Her mother’s answer was, “You must not be a mumu wife, Monifa. You must not oppose Abeo in this. He will kill you, daughter. You must stop this at once.”

“I found someone to do it,” Monifa cried. “It was to be done in a way that Simisola would not suffer the way I suffered.”

“Monifa, listen well well. Let Abeo bring her to Nigeria. I will tell him he may stay with us so that Simisola can see her granny, yes? I will make the arrangements here. I will see it’s done proper way.”

“There is no ‘proper way’ in Nigeria, not where you live,” Monifa told her.

“I will see to it.”

“Like you saw to me?”

A silence before her mother said, “That was many, many years ago. It is different now.”

“How is it different? I won’t do it. No.”

Her mother’s sigh was perfectly audible, even at all this great distance from her. “Monifa, daina. I ask you this. What good are you to Simisola if you are dead, eh? What happens to her if you are gone? Abeg. Let him bring her to me and I will see she does not come to harm.”

Monifa didn’t reply. Tears seeped from her eyes, easing beneath the kitchen towels that held the ice and snaking down her cheeks.

“Monifa, are you there? You hear me? I can ring him now?”

Silently, Monifa replaced the phone. She lowered herself painfully to one of the chairs at the table. She returned the kitchen towel and the ice to her face and was sitting there when the door opened. She steeled herself to what would come next.

But it was Tani who spoke, “Mum! Fuck! What’d he do to you?”

Hastily she lowered the ice, but that act and what it revealed caused him to cry out, “I’m taking you to A and E. Let’s go.”

“No,” she said. “That will make things worse.”

“So what’s it going to be?” Tani demanded. “Are you just going to let him kill you? Then, what? I c’n take care of myself, Mum, but Simi can’t.”

“She managed . . . Yesterday, she went. She knew what to do. She will be—”

“Bloody goddamn hell, Mum. I was here. I was in the bedroom. She didn’t take herself anywhere. I took her.”

“Where?”

“Someplace safe.”

“Where? You must tell me.”

“Tha’s not on. No way am I letting him beat it out of you. You won’t find her. Neither will he.”

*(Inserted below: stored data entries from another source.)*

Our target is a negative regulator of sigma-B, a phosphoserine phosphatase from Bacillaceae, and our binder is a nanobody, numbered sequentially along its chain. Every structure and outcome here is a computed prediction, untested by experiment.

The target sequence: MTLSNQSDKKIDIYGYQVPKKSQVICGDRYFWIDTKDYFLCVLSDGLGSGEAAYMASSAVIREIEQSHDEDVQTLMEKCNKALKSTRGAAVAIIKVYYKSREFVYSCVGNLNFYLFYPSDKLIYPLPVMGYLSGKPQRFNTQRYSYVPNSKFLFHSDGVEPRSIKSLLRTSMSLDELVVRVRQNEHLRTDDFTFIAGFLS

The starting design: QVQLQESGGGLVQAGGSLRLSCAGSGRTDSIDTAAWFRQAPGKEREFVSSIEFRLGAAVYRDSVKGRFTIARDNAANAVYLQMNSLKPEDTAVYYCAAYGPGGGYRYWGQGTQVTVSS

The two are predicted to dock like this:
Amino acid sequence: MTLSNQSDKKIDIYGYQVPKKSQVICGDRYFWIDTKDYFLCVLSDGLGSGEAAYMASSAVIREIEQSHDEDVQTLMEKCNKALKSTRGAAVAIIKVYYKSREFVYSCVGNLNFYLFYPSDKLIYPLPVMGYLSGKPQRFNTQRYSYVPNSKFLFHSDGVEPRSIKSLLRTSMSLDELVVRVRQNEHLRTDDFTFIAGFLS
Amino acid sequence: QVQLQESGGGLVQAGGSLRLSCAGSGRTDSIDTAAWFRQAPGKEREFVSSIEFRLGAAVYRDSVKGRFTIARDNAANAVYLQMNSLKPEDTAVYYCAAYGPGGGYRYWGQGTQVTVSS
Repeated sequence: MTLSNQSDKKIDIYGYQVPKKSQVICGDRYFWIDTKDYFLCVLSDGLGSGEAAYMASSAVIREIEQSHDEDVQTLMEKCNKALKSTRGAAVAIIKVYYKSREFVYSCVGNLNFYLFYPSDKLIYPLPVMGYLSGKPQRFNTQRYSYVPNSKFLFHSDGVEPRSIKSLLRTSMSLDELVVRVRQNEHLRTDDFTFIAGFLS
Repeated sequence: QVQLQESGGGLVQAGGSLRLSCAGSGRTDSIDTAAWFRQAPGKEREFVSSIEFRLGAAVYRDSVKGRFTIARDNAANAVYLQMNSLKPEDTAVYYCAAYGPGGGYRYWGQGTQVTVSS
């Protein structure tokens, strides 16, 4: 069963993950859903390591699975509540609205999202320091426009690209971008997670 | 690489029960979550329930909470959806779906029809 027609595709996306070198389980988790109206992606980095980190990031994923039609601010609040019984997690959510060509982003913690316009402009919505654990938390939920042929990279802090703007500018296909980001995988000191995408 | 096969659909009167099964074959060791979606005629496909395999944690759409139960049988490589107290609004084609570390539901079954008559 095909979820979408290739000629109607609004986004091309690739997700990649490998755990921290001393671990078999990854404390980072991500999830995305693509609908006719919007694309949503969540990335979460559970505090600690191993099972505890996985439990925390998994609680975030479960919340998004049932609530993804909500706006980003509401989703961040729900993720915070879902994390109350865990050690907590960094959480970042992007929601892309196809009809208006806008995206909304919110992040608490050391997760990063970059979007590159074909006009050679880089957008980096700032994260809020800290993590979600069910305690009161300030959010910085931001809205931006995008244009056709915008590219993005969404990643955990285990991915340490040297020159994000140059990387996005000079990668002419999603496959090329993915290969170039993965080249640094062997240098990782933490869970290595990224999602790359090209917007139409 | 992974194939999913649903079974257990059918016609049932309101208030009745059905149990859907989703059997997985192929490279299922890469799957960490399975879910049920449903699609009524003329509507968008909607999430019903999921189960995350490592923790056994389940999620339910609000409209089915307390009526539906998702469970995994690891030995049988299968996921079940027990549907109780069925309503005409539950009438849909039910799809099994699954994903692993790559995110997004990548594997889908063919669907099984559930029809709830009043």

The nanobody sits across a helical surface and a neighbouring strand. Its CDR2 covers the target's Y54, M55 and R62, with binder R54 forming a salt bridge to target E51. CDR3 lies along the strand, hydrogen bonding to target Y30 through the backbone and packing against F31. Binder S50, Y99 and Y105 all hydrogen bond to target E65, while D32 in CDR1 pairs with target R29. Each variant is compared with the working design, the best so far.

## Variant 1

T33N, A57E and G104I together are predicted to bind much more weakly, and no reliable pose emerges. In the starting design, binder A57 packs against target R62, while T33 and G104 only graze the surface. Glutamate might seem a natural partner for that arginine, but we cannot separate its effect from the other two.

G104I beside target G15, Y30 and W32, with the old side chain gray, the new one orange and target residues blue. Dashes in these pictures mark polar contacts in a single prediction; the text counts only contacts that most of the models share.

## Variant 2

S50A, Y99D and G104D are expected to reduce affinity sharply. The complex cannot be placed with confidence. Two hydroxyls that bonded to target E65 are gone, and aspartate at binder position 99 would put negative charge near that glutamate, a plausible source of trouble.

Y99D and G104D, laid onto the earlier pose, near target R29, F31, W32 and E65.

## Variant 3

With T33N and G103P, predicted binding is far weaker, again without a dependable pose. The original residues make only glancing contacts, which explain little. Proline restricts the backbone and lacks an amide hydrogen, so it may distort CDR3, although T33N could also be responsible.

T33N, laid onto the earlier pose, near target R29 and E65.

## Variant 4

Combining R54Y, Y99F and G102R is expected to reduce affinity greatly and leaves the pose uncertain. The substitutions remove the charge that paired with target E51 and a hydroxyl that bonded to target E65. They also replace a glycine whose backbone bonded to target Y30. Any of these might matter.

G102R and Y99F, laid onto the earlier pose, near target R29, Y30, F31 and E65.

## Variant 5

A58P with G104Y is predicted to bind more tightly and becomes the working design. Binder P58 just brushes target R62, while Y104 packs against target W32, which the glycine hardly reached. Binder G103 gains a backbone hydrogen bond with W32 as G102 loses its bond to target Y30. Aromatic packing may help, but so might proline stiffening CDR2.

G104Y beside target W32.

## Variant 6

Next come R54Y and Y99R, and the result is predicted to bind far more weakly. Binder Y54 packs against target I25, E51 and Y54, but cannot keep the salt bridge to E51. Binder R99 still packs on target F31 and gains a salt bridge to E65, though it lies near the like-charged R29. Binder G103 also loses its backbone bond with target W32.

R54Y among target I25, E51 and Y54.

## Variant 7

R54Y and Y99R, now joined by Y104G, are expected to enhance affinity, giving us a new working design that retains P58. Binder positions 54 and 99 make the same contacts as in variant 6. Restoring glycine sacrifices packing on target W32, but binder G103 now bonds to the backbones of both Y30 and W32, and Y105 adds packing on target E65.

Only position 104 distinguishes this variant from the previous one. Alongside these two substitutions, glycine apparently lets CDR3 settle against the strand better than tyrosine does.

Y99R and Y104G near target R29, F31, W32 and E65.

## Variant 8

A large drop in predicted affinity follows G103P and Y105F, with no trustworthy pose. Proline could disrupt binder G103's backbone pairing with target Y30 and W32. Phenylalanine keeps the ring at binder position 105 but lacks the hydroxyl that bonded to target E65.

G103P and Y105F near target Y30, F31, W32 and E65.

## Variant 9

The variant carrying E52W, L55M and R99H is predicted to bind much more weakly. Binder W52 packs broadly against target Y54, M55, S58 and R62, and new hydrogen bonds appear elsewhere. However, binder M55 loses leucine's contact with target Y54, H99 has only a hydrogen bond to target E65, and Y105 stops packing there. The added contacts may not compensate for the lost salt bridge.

Tani had his rucksack with him, and he dropped this on the table where she sat. He opened it. He riffled through its contents and brought out a sheaf of papers. They appeared to be documents that had been filled out. “This’s called a protection order,” he told her. “It’s meant to keep Simi safe. It’s all filled out but you got to add information ’bout wha’s been going on round here. You got to write that Dad is planning to take her to Nigeria so she can be cut. An’ you got to sign it. ’F you do that, I mean if it comes from you direct, we c’n get an urgent order, and Pa doesn’t learn ’bout it till it’s all done. It means we don’t need to wait for papers to go through some government system. It gets done fast—like today, Mum—an’ only later is there a hearing.”

“A hearing? With a judge? A magistrate? I cannot—”

“Yes, you can. ’Specially if you ever want to see Simi again. An’ I mean that. Cos ’nless you fill out these parts of the order I lef’ blank, I’m not bringing her back. You got to write all of it out. You got to include the cutter here in London. You got to explain how Dad means to take Simi to Nigeria now, how he’s going to have her cut there, how he’s going to arrange for her marriage, and all the rest.”